Bocah itu menggeleng. "Ga mau! Makan kan bisa minta bunda."

"Udah nenek bilang. Jangan pernah minta ke orang tua kamu. Orang tua kamu mana peduli sama nenek tua ini."

Bocah itu tak mendengarkan, ia mengambil ponselnya yang di belikan oleh orang tuanya. "Assalamualikum bun?"

"Kenapa lagi? Mau minta uang lagi? Bukannya bunda udah sering transfer kamu? Bunda taruh kamu disemarang biar hidup sederhana sama nenek kamu, bukannya belajar hemat malah tambah boros."

"Bunda, kasa butuh uang."

"Kamu tuh harusnya bisa contoh kakak kamu!
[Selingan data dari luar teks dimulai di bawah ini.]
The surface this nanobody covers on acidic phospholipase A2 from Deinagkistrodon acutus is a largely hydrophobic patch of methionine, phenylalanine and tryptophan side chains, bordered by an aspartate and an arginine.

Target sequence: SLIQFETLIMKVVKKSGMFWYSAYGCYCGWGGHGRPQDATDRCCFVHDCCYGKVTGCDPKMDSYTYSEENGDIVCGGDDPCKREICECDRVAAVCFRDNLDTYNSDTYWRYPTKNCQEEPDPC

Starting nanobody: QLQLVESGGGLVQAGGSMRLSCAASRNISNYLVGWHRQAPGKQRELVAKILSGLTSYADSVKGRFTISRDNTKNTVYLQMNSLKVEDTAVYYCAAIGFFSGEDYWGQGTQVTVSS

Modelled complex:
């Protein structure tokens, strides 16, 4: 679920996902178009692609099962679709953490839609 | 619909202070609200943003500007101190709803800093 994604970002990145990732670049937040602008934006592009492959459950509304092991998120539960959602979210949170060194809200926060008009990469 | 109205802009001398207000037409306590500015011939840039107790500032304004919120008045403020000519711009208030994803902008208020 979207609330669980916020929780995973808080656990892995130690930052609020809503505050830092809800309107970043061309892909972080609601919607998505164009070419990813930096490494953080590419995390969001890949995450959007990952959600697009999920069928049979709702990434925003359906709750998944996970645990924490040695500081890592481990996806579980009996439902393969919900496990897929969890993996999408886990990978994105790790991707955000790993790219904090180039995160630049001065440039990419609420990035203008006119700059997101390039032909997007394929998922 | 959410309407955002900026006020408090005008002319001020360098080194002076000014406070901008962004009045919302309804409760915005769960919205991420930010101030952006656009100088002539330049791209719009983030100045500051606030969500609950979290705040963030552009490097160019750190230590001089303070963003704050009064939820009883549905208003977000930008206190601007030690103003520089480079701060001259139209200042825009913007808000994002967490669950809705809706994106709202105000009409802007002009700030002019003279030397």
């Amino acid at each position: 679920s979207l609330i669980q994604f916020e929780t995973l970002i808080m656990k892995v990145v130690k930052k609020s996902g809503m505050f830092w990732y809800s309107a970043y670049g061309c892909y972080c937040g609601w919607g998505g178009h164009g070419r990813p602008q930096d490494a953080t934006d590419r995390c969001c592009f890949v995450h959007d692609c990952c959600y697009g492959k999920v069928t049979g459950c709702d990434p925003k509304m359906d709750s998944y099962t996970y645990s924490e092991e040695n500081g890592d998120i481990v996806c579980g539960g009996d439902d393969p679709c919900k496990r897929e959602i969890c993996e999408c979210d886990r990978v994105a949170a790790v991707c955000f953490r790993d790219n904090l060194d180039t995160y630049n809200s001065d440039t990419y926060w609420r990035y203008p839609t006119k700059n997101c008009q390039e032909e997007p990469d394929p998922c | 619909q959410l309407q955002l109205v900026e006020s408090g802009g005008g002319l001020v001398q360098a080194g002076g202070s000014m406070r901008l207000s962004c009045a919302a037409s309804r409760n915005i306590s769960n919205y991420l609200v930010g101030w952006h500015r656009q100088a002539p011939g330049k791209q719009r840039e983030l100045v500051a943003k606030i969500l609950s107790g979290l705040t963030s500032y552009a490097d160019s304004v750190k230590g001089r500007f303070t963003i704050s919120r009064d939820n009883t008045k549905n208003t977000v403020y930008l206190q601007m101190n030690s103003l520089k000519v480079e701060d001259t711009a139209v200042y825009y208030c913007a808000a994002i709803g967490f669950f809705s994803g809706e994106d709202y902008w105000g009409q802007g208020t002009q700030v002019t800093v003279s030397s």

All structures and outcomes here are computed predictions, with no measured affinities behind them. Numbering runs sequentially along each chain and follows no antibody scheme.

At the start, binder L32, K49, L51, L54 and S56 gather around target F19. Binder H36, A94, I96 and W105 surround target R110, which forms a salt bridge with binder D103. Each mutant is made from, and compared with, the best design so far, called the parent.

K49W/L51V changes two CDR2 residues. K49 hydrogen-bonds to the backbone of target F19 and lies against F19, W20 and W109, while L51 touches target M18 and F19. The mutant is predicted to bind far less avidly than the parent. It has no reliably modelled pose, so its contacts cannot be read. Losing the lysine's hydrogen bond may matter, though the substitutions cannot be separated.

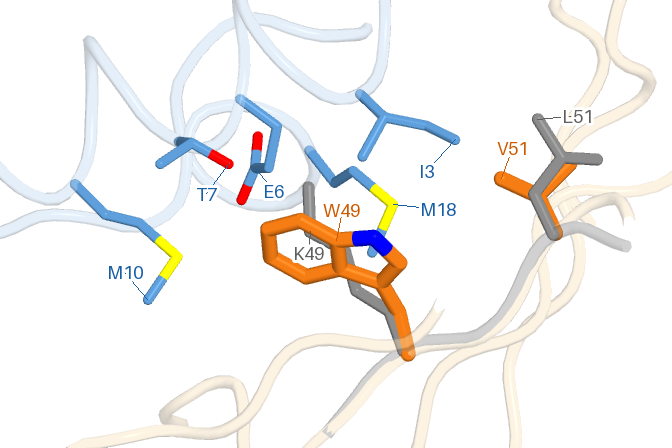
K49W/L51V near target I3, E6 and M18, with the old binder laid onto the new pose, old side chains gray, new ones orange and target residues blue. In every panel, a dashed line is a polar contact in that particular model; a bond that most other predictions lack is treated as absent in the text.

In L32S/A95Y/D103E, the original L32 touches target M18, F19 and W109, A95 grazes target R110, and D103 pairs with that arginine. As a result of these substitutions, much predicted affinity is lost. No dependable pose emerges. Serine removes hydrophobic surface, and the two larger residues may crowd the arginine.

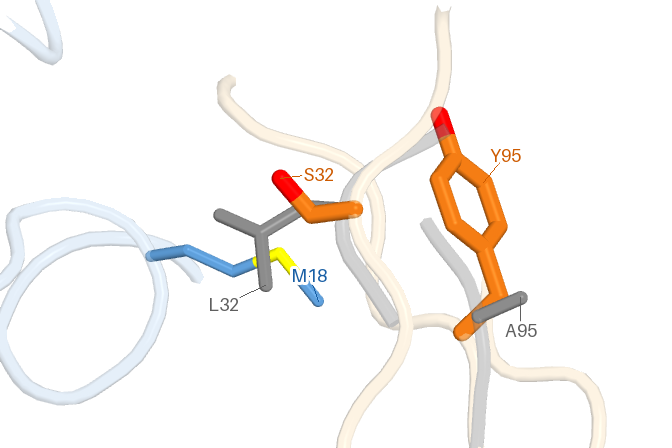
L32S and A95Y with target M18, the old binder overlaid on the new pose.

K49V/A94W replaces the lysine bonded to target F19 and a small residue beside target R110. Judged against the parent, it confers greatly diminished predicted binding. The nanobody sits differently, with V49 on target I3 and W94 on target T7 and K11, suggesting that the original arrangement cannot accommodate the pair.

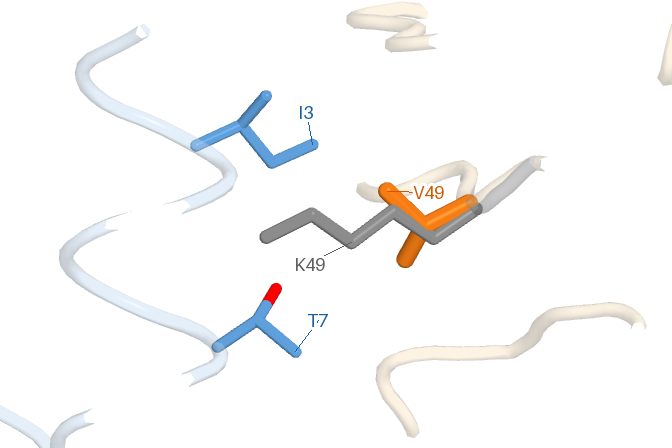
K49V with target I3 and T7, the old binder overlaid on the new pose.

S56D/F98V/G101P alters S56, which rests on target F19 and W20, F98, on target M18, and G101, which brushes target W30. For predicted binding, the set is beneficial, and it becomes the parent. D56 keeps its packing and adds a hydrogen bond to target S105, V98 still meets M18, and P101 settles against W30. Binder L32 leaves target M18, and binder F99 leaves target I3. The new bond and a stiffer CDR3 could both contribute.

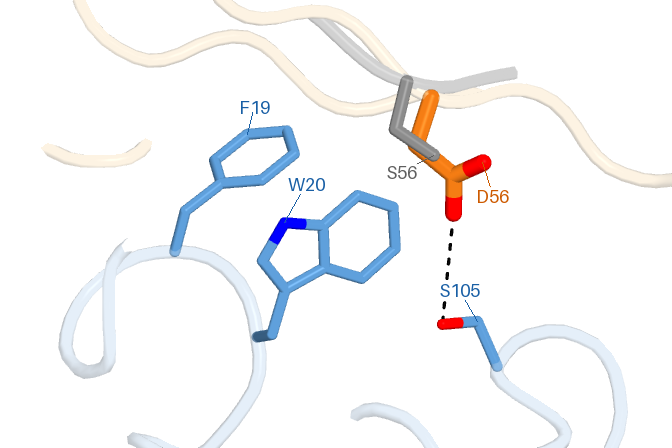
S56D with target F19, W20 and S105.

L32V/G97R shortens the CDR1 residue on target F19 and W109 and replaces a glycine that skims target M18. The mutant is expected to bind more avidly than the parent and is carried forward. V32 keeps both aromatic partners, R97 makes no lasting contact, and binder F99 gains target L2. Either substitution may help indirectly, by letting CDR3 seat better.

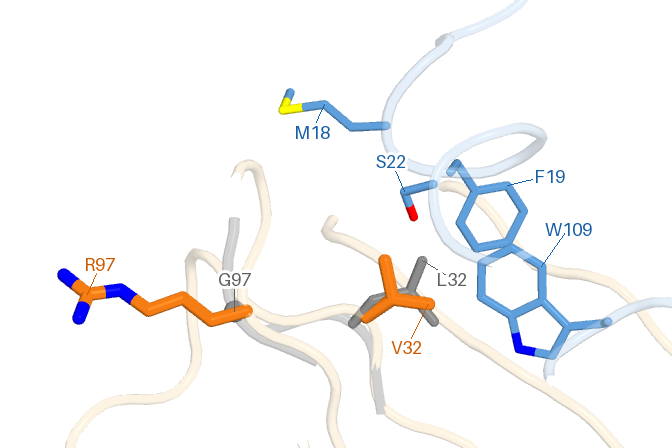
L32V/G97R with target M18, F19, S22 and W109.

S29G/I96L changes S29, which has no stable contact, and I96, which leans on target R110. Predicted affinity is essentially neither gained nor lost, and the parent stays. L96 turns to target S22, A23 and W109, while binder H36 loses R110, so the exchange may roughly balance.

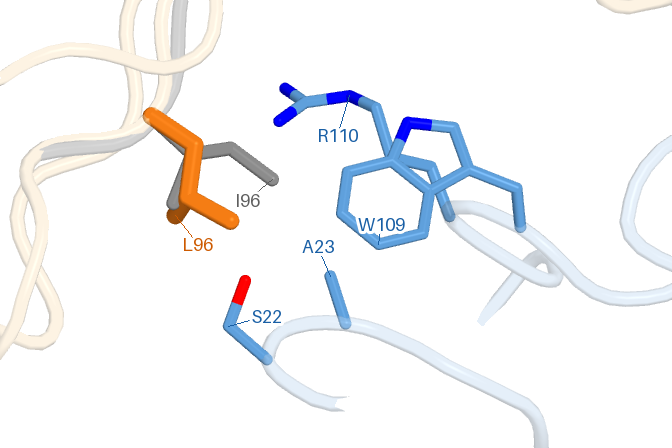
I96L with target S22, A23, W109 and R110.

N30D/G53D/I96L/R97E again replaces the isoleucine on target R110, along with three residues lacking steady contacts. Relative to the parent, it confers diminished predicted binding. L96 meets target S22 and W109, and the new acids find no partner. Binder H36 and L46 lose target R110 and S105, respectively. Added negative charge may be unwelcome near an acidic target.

Yang dikit dikit ga duit duit duit terus! Ayah taruh kamu disemarang buat berubah!"ucap lelaki paruh baya yang memotong pembicaraan sang istri.

"Nenek sakit ayah."

"Bohong kamu! Kemaren ayah udah kasih ke kamu gegara nenek sakit! Jangan ngibulin ayah! Kamu dikasih jatah 1 juta perbualan bukannya udah cukup?"

Ezra kecil tak bisa menahan amarahnya tangannya mengepal, yang ayahnya tau ia adalah anak bandel, padahal kemaren uang yang dikasih sang ayah untuk biaya pengobatan nenek dan menghibur nenek untuk belanja di mall.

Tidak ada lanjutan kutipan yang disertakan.